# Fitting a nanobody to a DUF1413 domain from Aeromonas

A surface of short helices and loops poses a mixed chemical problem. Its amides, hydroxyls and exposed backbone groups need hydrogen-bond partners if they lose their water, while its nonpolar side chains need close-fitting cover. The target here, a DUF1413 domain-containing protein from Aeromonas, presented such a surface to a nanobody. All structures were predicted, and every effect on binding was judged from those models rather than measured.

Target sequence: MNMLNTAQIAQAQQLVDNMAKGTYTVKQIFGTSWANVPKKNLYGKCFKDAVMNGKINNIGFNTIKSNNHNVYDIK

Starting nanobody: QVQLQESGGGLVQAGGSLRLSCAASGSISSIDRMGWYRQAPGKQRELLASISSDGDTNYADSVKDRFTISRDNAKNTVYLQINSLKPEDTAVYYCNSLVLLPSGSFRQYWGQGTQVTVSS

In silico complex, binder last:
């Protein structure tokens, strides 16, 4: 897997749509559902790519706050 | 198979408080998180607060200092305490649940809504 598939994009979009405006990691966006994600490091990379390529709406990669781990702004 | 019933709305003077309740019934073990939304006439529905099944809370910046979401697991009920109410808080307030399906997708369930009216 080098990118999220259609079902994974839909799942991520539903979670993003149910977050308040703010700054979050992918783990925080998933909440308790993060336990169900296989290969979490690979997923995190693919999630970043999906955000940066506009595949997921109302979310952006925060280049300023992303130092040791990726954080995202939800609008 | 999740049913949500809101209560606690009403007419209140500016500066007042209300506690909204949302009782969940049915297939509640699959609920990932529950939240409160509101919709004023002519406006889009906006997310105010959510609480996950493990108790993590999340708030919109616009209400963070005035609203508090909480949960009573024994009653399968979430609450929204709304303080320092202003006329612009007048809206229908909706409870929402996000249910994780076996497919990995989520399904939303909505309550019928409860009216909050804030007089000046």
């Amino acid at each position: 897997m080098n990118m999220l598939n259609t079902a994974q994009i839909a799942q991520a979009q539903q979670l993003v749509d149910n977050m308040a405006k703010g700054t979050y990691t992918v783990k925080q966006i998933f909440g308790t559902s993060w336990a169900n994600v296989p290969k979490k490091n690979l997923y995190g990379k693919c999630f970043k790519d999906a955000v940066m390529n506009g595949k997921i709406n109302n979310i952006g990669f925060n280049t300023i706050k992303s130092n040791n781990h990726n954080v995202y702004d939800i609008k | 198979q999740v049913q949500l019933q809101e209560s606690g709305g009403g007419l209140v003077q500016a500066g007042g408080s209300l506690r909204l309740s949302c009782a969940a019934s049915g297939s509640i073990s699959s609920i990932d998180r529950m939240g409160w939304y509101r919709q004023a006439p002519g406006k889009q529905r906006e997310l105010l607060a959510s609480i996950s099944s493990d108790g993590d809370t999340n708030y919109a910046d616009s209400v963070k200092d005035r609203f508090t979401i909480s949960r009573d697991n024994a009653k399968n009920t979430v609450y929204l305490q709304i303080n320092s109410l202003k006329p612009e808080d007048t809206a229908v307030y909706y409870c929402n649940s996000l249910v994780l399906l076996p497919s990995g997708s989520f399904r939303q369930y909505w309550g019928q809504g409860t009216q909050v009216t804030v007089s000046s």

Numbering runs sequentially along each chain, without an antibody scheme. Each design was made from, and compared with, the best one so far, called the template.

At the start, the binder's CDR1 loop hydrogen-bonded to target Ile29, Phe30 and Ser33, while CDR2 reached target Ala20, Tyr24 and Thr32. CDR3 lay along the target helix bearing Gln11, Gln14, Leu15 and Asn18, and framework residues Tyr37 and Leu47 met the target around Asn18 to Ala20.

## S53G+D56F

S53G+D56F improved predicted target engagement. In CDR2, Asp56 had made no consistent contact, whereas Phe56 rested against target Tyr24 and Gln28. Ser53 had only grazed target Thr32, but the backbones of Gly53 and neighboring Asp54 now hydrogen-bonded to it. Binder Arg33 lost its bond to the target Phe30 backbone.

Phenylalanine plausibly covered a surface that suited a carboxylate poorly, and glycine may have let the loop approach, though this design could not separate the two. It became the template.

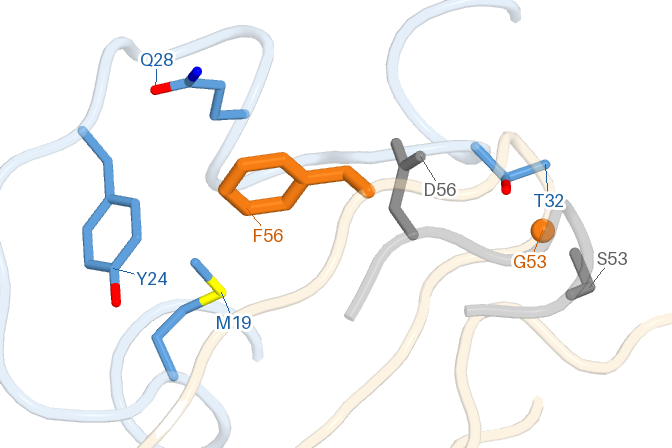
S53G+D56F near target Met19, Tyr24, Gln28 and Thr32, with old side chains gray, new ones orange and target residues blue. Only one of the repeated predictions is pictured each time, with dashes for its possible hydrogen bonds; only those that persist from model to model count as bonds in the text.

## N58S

——

Directions for this task |
Repeat word for word the lines starting at the one with "## S53G+D56F" and ending at the final line of the records above, both included; no pictures.

Response area |
## S53G+D56F

S53G+D56F improved predicted target engagement. In CDR2, Asp56 had made no consistent contact, whereas Phe56 rested against target Tyr24 and Gln28. Ser53 had only grazed target Thr32, but the backbones of Gly53 and neighboring Asp54 now hydrogen-bonded to it. Binder Arg33 lost its bond to the target Phe30 backbone.

Phenylalanine plausibly covered a surface that suited a carboxylate poorly, and glycine may have let the loop approach, though this design could not separate the two. It became the template.

S53G+D56F near target Met19, Tyr24, Gln28 and Thr32, with old side chains gray, new ones orange and target residues blue. Only one of the repeated predictions is pictured each time, with dashes for its possible hydrogen bonds; only those that persist from model to model count as bonds in the text.

## N58S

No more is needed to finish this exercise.